Первое время Малахов просто боялся девочки, поскольку абсолютно не умел общаться с ней. Его смущал недетский взгляд, замкнутость, неумение (или нежелание?) смеяться и абсолютно взрослая речь, где и лексика, и построение фраз были крайне нетипичны для шестилетнего человека. Впрочем, этот лед треснул уже очень скоро, после того как Лана, взяв на работе отгул, повела дочь записываться в школу.
– А почему так рано? – осторожно спросил Виталий утром. – Ведь ей только шесть, куда спешить?

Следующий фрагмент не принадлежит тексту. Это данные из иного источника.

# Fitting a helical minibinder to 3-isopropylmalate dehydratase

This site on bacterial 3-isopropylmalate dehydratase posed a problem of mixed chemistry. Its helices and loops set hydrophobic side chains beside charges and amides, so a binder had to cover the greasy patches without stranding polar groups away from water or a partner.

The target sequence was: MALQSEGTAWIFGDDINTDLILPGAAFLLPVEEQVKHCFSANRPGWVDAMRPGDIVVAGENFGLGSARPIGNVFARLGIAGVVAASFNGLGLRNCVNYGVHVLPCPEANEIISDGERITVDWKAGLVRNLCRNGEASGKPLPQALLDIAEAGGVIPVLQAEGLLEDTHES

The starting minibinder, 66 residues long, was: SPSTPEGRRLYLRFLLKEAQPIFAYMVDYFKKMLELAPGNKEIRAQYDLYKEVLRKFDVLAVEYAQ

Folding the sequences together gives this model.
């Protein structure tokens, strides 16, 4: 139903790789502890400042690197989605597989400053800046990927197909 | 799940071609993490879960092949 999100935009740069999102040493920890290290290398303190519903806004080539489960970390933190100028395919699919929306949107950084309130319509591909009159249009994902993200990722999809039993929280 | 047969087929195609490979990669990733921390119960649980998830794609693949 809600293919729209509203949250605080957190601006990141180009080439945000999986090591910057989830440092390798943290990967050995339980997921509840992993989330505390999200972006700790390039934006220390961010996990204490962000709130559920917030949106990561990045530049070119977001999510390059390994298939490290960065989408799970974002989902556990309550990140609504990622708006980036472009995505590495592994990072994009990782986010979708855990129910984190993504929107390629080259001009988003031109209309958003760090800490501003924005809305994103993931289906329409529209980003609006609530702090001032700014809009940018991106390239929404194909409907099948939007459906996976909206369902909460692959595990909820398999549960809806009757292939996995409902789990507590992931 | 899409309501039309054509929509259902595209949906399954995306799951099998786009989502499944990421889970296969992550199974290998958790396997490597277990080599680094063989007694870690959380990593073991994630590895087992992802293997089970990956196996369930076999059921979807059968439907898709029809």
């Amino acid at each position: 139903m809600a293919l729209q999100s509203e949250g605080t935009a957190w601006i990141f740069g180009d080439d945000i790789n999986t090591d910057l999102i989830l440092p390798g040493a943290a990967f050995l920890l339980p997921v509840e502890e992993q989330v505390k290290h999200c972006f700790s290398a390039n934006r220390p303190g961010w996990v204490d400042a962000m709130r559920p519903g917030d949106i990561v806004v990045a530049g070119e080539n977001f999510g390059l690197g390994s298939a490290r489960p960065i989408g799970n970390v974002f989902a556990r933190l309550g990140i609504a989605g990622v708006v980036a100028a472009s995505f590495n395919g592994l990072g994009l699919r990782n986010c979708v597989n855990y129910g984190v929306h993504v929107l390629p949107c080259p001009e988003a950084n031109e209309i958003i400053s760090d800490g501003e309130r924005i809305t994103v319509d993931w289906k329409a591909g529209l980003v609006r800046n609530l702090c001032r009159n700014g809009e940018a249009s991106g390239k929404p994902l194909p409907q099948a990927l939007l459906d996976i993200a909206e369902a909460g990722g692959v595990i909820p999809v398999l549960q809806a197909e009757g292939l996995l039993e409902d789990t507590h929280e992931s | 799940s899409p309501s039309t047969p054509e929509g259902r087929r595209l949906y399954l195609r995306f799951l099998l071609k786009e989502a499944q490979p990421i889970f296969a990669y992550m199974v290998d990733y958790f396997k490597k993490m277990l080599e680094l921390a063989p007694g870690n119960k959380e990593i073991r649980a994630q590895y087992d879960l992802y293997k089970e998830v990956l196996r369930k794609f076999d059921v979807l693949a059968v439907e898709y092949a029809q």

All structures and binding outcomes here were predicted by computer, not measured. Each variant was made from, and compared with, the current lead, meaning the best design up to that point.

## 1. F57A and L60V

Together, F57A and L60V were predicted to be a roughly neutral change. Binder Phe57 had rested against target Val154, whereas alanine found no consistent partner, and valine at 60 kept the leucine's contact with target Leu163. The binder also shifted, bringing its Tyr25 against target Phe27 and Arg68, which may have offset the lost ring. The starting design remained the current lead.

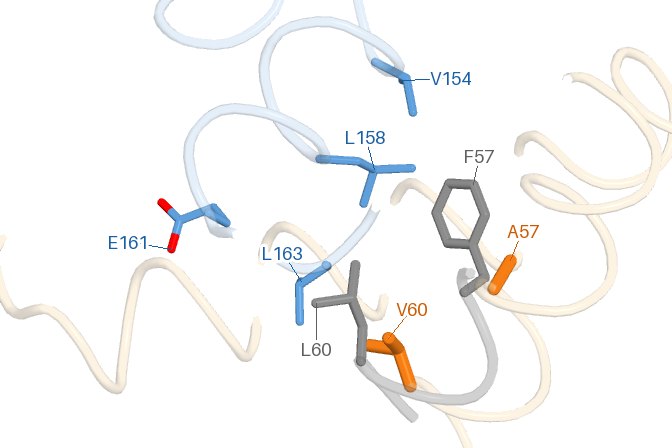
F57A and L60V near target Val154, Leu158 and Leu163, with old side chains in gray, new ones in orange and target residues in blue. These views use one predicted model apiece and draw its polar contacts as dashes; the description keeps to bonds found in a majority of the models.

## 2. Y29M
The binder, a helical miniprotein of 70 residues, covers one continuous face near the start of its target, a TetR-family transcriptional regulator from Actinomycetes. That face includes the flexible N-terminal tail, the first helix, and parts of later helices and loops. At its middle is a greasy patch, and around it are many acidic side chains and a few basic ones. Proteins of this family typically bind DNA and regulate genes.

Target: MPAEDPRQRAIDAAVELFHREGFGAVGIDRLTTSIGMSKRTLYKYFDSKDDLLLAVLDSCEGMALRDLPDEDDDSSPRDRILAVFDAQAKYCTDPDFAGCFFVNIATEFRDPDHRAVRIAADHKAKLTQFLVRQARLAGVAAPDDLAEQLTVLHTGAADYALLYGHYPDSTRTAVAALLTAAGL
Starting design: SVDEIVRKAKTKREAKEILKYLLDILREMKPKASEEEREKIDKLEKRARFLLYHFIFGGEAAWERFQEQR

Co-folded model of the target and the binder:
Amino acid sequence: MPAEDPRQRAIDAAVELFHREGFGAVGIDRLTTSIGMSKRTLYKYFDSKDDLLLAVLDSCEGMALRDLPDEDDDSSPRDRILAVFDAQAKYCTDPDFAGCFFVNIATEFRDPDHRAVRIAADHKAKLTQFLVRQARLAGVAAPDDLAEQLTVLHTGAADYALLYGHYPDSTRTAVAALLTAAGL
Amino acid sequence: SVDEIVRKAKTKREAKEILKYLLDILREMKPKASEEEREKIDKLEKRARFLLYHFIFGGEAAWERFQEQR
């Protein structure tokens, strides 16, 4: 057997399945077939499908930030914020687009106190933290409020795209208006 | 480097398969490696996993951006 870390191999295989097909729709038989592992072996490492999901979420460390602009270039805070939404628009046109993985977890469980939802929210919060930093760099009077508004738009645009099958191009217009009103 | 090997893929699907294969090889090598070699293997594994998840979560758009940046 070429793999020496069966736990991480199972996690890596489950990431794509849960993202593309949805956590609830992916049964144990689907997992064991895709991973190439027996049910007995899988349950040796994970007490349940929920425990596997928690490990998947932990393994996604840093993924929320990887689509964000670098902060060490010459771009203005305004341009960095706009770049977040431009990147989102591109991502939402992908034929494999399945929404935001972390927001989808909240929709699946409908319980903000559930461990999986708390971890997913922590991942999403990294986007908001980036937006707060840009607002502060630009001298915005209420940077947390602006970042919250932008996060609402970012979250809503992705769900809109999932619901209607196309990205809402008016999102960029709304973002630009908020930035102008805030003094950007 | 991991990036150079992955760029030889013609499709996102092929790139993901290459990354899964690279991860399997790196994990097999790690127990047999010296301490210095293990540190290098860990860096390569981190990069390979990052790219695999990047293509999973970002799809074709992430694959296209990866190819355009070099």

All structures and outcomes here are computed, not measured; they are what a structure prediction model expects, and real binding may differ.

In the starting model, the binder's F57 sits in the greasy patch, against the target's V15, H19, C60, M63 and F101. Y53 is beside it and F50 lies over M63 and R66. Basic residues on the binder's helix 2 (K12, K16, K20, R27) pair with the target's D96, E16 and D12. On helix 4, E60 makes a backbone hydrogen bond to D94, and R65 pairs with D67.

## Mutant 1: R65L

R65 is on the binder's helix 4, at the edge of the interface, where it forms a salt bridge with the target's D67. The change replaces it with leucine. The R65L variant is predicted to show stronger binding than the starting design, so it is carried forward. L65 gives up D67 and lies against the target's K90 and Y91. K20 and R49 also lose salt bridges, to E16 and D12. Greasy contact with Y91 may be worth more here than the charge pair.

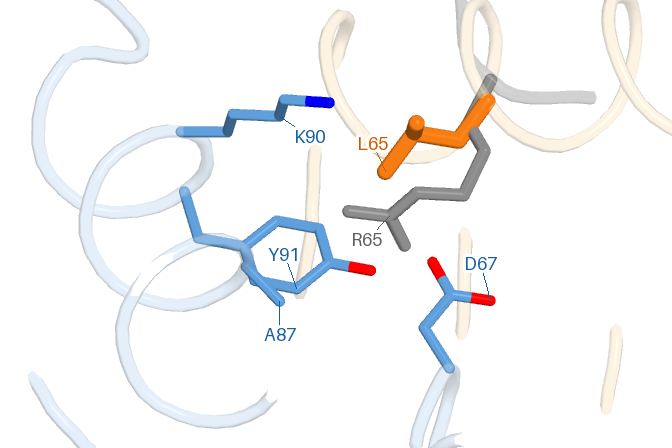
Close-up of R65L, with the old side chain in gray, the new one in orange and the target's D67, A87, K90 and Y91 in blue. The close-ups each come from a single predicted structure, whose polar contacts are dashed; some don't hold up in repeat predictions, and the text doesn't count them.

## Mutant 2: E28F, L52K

Она ведь не парень, в армию ей не идти… Может, отдашь на будущий год?
– Ну уж нет! – фыркнула его избранница. – Чтобы она еще целый год надоедала мне дома!
Поразмыслив, Малахов решил, что запись в школу – это праздник, и решил устроить сюрприз. Он освободился пораньше, купил торт, бутылку шампанского и побольше фруктов (Виталий уже знал, что Долька любит бананы) и поспешил в квартиру, которую уже потихоньку привыкал называть домом. Открыл дверь своим ключом и услышал шум в большой комнате, служившей одновременно столовой и гостиной. Нина Михайловна, прислонясь к стене, растерянно слушала дочь, взбешенная Лана ходила по комнате и громко что-то рассказывала. Долька, как зверек, забилась куда-то в угол.
– …от стыда была готова сквозь землю провалиться! – возмущалась Светлана. – Ей говорят: «Посади каждого зайчика в его домик», а она заявляет: «Не хочу!» Ее спрашивают, почему, а эта принцесса отвечает: «Мне это неинтересно!» Представляешь?
– Господи, Долька, ну как же так? – ахала бабушка.
– Но это еще что! Потом ее попросили почитать стихи…
– Ну? – оживилась Нина Михайловна. – И что же ты прочитала? «Вот моя деревня» или «Крошка сын к отцу пришел»?
– Если бы! Их высочество изъявили желание прочитать что-нибудь из своего… Ахмадулина хренова!
– Ну, как же ты, внучка… Мы же с тобой специально разучили… И что? Не записали?
– Нет, ну записали, конечно… – Лана устало опустилась на стул. – Я сходила к директору, поговорила… Им ремонт в школе надо делать, компьютерный класс покупать… Влетит нам ее обучение в копеечку…
Тут Долька шевельнулась в своем углу, и мать прикрикнула на нее:
– Уйди с глаз моих долой! Видеть тебя не могу!
Малахов, на протяжении всей этой сцены стоявший, никем не замеченный, в дверях, отступил назад. Девочка прошмыгнула мимо него, пронеслась по коридору и исчезла в своей комнате. И он, сам не отдавая себе отчета в том, что и зачем делает, пошел за ней.
Виталий был уверен, что она плачет, и очень удивился, увидев, что это не так. Она просто сидела, свернувшись в клубок, в узкой щели между кроватью и шкафом. Он даже не сразу обнаружил ее в огромной комнате. Нарочито шумно, чтобы не напугать ребенка, он подошел и сел на пол рядом. Девочка подняла на него сухие глаза, похожие на черные виноградины.